バリトンスタイルのBajo Telecasterの企画を提案した時、当初はその企画は却下されたようですが、フレッド自身はそのプロジェクトを中止せずに、自分の休暇を当ててまで、そのデザインと製作に時間を費やしました。
それ熱意を見た仲間たちはBajo Telecasterをカスタムショップのプロダクションに戻そうとしたという話が残っています。

フレッドは初期カスタムショップメンバーの中でも、独創的かつ想像力に溢れたビルダーだったとジョン・ペイジ。

”Santacaster”
四角い形のテレキャスターで、ボディにはクリスマスプレゼントのようにリボンとキラキラの飾り付けをしたギター。

”Cowcaster”
黒のカスタムテレキャスターにアクリルピックガードを作って、牛皮をその下に付けたギター。

など、どちらも自身の自由時間を使って作ったそうで、NAMMショーにはこういう誰も見たことないようなギターを持っていこうとジョンにアピールしていたそうです。

どこからその独創性を得たのか?と尋ねられた彼は、
“GretschのBo Diddleyだ。Bo Diddley is a gunslingerというアルバムのカバーに写っているギターをみて、ギターはL-5、レスポール、テレキャスターみたいな形に縛られなくていいんだと思ったんだ”
と言っています。

そして4年後には4人目のマスタービルダーとして認定されます。

その頃にはヴィンテージスタイルだけでなく、アートギターも手掛けており、Egyptian / Mayan / Aztec エジプト/マヤ/アズテックのテレキャスター等、非常に芸術性の高いギターを製作し続けています。

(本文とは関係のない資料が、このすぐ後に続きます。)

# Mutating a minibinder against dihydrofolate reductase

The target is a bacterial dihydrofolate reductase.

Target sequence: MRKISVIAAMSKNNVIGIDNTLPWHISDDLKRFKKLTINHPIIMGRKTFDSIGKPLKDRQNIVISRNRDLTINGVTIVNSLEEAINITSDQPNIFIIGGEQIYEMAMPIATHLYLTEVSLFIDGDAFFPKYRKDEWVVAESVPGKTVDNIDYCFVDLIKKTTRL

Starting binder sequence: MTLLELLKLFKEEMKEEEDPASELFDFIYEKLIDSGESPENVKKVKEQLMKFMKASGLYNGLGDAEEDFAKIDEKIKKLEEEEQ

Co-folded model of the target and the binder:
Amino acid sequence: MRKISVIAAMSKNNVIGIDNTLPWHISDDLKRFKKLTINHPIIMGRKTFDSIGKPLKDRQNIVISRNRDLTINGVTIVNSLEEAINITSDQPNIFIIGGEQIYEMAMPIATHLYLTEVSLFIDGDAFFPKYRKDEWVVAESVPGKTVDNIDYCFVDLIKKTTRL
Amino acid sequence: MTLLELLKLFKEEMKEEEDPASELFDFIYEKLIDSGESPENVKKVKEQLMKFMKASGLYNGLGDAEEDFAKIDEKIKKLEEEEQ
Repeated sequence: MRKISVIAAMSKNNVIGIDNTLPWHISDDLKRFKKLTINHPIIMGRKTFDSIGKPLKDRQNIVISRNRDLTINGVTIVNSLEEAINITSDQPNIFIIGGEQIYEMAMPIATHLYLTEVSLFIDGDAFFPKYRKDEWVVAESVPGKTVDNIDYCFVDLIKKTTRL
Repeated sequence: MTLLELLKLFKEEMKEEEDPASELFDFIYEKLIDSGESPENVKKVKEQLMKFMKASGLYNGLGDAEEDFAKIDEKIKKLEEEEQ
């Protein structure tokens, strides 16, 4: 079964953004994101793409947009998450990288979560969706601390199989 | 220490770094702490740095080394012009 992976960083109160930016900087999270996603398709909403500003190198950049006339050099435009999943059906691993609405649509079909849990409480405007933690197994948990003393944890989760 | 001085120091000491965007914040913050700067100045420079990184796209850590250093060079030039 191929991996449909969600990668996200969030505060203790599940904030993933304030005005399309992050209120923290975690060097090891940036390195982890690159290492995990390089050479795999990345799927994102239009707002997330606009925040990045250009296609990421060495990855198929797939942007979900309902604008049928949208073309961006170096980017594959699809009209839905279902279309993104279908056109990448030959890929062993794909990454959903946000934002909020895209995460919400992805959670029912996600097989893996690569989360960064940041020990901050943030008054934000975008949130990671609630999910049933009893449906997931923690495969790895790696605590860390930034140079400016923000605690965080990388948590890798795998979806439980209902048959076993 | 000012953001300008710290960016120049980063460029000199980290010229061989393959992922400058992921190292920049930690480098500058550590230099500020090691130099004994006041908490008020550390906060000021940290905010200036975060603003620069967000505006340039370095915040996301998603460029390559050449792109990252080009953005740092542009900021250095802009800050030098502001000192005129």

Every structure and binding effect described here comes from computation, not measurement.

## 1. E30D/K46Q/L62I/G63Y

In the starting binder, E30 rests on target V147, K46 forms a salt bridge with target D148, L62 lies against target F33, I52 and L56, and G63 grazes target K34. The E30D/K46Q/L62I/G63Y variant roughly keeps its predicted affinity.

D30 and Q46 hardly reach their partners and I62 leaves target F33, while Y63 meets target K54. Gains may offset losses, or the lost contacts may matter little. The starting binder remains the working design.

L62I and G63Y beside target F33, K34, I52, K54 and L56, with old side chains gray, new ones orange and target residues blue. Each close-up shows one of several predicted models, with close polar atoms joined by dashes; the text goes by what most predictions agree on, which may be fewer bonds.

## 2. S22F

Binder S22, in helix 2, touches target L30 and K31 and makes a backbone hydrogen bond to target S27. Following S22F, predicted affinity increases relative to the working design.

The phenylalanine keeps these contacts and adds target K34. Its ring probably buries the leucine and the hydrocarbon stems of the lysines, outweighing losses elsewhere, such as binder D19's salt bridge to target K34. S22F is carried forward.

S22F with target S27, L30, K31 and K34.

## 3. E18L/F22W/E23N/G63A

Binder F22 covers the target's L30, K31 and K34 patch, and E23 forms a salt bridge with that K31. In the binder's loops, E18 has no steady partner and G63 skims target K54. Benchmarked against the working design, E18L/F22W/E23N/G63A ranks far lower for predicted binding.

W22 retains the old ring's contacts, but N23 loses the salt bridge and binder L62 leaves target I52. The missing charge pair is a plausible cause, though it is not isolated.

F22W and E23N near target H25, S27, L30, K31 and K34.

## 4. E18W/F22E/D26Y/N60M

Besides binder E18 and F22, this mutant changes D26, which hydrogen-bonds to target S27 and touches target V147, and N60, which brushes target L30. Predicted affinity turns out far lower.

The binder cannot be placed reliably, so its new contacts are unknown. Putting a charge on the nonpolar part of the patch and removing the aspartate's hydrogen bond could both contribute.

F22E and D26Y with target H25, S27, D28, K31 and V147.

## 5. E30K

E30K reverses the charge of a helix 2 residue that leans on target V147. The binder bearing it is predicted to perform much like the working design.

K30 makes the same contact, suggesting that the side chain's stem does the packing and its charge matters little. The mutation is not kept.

マネージャーのジョン・ペイジはフレッドにこう言っていたそうです。
“自分たちがどんなものを作れるかを見せることが大切で、それがどんな”変わった/ダサい”ものでも意味がある。
だからとりあえず作ってみてくれ、ただ他の仕事に遅れは出さないように頼む”

それに対して、フレッドは了解といいながらも
“でも必ず遅れちゃうけどな、そりゃあ好きなもの作ったら時間かかるでしょ”
と言ったと笑いながらインタビューで答えています。

やはりこの頃のカスタムショップはかなり自由度の高さが伺えますね。

その後、2001年に退社。

同マスタービルダーであったアラン・ハメル(Alan Hamel)と共同した A&F Custom Guitar Service を設立しました。

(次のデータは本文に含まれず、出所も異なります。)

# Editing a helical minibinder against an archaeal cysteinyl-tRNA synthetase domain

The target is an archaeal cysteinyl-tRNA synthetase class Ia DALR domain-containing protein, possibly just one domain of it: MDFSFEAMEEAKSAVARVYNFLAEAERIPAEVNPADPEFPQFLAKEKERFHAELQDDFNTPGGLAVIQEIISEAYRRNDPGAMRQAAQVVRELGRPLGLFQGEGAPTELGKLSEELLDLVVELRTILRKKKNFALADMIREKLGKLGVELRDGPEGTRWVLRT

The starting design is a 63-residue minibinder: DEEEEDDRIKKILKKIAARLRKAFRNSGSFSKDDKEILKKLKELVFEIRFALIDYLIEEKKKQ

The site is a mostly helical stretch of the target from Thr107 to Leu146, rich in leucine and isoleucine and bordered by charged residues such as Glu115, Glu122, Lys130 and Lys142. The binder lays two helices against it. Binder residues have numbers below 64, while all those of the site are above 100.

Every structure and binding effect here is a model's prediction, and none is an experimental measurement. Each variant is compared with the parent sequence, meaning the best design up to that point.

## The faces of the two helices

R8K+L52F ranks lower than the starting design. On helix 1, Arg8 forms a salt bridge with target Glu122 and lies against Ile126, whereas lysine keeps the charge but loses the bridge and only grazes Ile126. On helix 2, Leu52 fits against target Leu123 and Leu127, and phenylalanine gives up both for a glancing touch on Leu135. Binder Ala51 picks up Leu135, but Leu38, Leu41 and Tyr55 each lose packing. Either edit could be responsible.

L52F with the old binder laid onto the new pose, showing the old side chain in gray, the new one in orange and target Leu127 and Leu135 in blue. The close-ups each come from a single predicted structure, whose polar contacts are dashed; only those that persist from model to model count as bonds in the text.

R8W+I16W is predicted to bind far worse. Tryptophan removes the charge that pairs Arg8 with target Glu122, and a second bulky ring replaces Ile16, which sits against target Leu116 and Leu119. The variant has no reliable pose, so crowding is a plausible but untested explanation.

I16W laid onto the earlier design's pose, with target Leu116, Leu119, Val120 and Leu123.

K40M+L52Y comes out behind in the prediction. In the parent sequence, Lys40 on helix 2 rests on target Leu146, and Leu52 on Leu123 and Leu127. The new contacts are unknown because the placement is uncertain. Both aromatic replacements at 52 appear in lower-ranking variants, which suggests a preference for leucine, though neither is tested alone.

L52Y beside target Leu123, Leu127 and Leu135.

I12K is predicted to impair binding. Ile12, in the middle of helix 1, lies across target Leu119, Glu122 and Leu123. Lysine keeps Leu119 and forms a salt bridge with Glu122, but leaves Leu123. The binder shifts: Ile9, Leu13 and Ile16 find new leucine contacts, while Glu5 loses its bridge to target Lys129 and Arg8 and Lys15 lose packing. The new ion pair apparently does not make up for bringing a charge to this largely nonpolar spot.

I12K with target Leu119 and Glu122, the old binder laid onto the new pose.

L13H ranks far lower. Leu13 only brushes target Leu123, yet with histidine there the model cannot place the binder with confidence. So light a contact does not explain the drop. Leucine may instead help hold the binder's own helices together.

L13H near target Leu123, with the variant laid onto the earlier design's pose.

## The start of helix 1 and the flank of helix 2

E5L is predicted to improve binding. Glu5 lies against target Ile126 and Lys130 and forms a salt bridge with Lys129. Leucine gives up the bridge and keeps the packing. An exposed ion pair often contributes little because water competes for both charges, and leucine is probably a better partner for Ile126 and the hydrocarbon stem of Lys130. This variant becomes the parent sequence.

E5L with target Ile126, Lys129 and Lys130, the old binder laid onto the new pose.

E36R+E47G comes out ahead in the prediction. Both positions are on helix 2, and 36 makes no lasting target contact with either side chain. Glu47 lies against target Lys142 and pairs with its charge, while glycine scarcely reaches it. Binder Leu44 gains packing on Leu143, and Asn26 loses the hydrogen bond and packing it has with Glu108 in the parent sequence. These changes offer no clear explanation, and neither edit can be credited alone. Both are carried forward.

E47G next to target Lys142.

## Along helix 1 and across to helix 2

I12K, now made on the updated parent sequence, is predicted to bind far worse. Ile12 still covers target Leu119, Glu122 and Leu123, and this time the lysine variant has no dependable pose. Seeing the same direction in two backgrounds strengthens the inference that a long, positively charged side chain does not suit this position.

現在はStuart Fine Custom Guitar という自身のショップで、ピックアップの製作とデザインを主に手掛けています。

近年では、2017年にカスタムショップの30周年を記念したプロジェクトである”THE 2017 FOUNDERS DESIGN PROJECT”にも参加しており、ヘリンボーンテレキャスターというギターをデザインしました。